■ Records from a collection
== Segment start ==
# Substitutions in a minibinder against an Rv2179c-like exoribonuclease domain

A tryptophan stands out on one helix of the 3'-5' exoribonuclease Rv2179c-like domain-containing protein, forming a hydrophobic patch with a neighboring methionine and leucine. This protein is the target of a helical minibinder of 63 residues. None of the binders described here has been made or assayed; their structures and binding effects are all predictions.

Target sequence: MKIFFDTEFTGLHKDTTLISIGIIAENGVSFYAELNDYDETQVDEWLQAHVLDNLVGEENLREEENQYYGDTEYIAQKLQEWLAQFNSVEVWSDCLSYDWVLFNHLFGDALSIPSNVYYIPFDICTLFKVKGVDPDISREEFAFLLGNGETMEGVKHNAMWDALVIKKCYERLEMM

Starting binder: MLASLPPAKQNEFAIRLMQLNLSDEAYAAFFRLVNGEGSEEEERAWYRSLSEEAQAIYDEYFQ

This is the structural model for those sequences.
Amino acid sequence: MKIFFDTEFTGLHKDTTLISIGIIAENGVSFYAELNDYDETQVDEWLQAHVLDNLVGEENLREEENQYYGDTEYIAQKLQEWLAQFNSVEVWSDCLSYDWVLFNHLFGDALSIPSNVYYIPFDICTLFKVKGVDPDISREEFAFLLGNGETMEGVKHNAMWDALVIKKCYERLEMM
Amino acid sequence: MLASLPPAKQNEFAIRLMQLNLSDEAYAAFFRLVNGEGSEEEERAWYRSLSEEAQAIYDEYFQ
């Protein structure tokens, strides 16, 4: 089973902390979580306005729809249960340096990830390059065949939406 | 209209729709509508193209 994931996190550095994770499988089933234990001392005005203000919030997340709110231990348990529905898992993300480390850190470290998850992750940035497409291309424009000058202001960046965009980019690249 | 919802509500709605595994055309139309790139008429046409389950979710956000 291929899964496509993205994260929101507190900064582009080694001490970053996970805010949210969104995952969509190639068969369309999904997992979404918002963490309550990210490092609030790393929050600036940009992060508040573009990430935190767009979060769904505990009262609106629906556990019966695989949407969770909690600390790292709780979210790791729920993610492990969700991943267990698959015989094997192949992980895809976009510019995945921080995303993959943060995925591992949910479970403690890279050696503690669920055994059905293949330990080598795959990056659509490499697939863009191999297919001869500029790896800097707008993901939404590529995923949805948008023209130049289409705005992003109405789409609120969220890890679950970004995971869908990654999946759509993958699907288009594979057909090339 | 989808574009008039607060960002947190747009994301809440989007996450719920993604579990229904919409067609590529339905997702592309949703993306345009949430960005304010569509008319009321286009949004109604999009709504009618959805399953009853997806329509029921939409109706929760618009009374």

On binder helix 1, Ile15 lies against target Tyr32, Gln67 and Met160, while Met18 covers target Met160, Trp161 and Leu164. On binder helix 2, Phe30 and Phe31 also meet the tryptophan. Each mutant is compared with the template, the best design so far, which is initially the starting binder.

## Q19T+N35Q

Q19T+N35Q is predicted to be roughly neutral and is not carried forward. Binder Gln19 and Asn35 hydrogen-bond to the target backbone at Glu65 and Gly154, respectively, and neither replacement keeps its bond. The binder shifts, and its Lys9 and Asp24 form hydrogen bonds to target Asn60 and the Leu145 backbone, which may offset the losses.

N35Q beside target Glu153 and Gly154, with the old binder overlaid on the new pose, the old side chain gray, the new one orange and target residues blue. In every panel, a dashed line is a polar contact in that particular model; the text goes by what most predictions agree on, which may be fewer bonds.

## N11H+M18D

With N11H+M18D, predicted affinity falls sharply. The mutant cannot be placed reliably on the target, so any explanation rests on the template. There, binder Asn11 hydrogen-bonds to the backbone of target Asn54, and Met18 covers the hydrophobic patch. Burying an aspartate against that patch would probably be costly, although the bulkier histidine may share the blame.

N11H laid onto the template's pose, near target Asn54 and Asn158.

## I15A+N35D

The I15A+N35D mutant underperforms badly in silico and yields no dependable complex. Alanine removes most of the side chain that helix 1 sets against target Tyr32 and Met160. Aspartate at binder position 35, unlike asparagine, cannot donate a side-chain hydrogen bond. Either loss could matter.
== Segment end ==
■ Task to complete
Nothing should be left out: return all of the records exactly.

■ Response below
# Substitutions in a minibinder against an Rv2179c-like exoribonuclease domain

A tryptophan stands out on one helix of the 3'-5' exoribonuclease Rv2179c-like domain-containing protein, forming a hydrophobic patch with a neighboring methionine and leucine. This protein is the target of a helical minibinder of 63 residues. None of the binders described here has been made or assayed; their structures and binding effects are all predictions.

Target sequence: MKIFFDTEFTGLHKDTTLISIGIIAENGVSFYAELNDYDETQVDEWLQAHVLDNLVGEENLREEENQYYGDTEYIAQKLQEWLAQFNSVEVWSDCLSYDWVLFNHLFGDALSIPSNVYYIPFDICTLFKVKGVDPDISREEFAFLLGNGETMEGVKHNAMWDALVIKKCYERLEMM

Starting binder: MLASLPPAKQNEFAIRLMQLNLSDEAYAAFFRLVNGEGSEEEERAWYRSLSEEAQAIYDEYFQ

This is the structural model for those sequences.
Amino acid sequence: MKIFFDTEFTGLHKDTTLISIGIIAENGVSFYAELNDYDETQVDEWLQAHVLDNLVGEENLREEENQYYGDTEYIAQKLQEWLAQFNSVEVWSDCLSYDWVLFNHLFGDALSIPSNVYYIPFDICTLFKVKGVDPDISREEFAFLLGNGETMEGVKHNAMWDALVIKKCYERLEMM
Amino acid sequence: MLASLPPAKQNEFAIRLMQLNLSDEAYAAFFRLVNGEGSEEEERAWYRSLSEEAQAIYDEYFQ
């Protein structure tokens, strides 16, 4: 089973902390979580306005729809249960340096990830390059065949939406 | 209209729709509508193209 994931996190550095994770499988089933234990001392005005203000919030997340709110231990348990529905898992993300480390850190470290998850992750940035497409291309424009000058202001960046965009980019690249 | 919802509500709605595994055309139309790139008429046409389950979710956000 291929899964496509993205994260929101507190900064582009080694001490970053996970805010949210969104995952969509190639068969369309999904997992979404918002963490309550990210490092609030790393929050600036940009992060508040573009990430935190767009979060769904505990009262609106629906556990019966695989949407969770909690600390790292709780979210790791729920993610492990969700991943267990698959015989094997192949992980895809976009510019995945921080995303993959943060995925591992949910479970403690890279050696503690669920055994059905293949330990080598795959990056659509490499697939863009191999297919001869500029790896800097707008993901939404590529995923949805948008023209130049289409705005992003109405789409609120969220890890679950970004995971869908990654999946759509993958699907288009594979057909090339 | 989808574009008039607060960002947190747009994301809440989007996450719920993604579990229904919409067609590529339905997702592309949703993306345009949430960005304010569509008319009321286009949004109604999009709504009618959805399953009853997806329509029921939409109706929760618009009374």

On binder helix 1, Ile15 lies against target Tyr32, Gln67 and Met160, while Met18 covers target Met160, Trp161 and Leu164. On binder helix 2, Phe30 and Phe31 also meet the tryptophan. Each mutant is compared with the template, the best design so far, which is initially the starting binder.

## Q19T+N35Q

Q19T+N35Q is predicted to be roughly neutral and is not carried forward. Binder Gln19 and Asn35 hydrogen-bond to the target backbone at Glu65 and Gly154, respectively, and neither replacement keeps its bond. The binder shifts, and its Lys9 and Asp24 form hydrogen bonds to target Asn60 and the Leu145 backbone, which may offset the losses.

N35Q beside target Glu153 and Gly154, with the old binder overlaid on the new pose, the old side chain gray, the new one orange and target residues blue. In every panel, a dashed line is a polar contact in that particular model; the text goes by what most predictions agree on, which may be fewer bonds.

## N11H+M18D

With N11H+M18D, predicted affinity falls sharply. The mutant cannot be placed reliably on the target, so any explanation rests on the template. There, binder Asn11 hydrogen-bonds to the backbone of target Asn54, and Met18 covers the hydrophobic patch. Burying an aspartate against that patch would probably be costly, although the bulkier histidine may share the blame.

N11H laid onto the template's pose, near target Asn54 and Asn158.

## I15A+N35D

The I15A+N35D mutant underperforms badly in silico and yields no dependable complex. Alanine removes most of the side chain that helix 1 sets against target Tyr32 and Met160. Aspartate at binder position 35, unlike asparagine, cannot donate a side-chain hydrogen bond. Either loss could matter.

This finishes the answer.